Raw data =>
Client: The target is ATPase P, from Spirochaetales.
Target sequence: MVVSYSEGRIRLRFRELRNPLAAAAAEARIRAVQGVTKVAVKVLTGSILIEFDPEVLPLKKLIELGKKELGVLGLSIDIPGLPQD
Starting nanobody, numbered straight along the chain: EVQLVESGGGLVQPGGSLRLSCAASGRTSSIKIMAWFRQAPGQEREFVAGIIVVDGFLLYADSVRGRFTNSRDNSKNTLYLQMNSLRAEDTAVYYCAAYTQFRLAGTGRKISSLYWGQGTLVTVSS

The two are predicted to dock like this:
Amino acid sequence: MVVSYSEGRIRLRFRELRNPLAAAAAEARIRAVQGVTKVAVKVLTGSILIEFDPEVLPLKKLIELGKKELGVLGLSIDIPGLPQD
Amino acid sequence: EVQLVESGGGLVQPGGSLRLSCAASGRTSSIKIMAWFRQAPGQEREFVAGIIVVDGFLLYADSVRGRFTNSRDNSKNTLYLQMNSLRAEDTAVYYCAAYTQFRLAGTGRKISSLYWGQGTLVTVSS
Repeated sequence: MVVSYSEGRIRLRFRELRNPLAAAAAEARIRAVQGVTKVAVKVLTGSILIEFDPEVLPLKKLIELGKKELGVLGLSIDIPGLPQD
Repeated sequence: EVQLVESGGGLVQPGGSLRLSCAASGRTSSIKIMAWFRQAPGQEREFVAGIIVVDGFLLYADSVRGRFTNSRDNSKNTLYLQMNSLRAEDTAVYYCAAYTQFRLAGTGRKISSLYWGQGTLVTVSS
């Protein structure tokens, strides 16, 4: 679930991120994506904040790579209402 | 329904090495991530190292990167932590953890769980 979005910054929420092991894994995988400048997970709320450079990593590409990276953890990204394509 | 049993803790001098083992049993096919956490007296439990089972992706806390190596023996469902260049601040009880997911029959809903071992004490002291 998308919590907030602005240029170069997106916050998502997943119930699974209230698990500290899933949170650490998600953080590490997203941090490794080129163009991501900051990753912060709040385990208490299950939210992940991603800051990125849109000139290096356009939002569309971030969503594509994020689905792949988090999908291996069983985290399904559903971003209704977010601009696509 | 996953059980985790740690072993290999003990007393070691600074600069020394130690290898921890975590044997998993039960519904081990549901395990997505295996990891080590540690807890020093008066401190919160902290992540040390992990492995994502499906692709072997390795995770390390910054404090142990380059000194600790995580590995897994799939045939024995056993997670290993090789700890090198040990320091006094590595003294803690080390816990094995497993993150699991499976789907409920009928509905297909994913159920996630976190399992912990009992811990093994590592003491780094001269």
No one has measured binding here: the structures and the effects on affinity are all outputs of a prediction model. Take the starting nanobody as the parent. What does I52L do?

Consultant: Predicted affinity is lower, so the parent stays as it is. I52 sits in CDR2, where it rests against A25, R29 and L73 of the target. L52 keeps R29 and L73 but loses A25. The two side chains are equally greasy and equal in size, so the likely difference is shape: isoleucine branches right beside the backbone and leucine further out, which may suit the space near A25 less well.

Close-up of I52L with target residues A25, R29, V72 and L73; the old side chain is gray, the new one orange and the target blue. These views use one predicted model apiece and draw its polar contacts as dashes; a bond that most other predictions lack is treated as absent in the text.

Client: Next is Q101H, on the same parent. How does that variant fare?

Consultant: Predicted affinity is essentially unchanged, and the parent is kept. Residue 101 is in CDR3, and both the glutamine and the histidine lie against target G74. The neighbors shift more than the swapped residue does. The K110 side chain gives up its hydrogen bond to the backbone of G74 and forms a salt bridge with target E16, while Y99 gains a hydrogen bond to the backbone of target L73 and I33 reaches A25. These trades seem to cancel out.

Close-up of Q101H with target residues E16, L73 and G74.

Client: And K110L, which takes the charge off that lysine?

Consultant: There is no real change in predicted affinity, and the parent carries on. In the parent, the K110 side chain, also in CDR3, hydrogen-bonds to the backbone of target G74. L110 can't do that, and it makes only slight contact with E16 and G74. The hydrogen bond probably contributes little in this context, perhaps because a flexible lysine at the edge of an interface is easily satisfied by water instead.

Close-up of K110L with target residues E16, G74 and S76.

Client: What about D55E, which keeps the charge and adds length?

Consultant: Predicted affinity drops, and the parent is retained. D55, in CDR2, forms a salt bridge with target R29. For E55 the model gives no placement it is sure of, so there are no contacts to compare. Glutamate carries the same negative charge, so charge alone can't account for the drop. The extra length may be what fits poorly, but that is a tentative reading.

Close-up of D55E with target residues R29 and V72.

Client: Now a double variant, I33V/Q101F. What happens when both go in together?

Task description => The response should be the listing above, limited to the lines between the one holding "Close-up of I52L" and the one holding "Client: And K110L, which", inclusive, reproduced exactly.

Task response =>
Close-up of I52L with target residues A25, R29, V72 and L73; the old side chain is gray, the new one orange and the target blue. These views use one predicted model apiece and draw its polar contacts as dashes; a bond that most other predictions lack is treated as absent in the text.

Client: Next is Q101H, on the same parent. How does that variant fare?

Consultant: Predicted affinity is essentially unchanged, and the parent is kept. Residue 101 is in CDR3, and both the glutamine and the histidine lie against target G74. The neighbors shift more than the swapped residue does. The K110 side chain gives up its hydrogen bond to the backbone of G74 and forms a salt bridge with target E16, while Y99 gains a hydrogen bond to the backbone of target L73 and I33 reaches A25. These trades seem to cancel out.

Close-up of Q101H with target residues E16, L73 and G74.

Client: And K110L, which takes the charge off that lysine?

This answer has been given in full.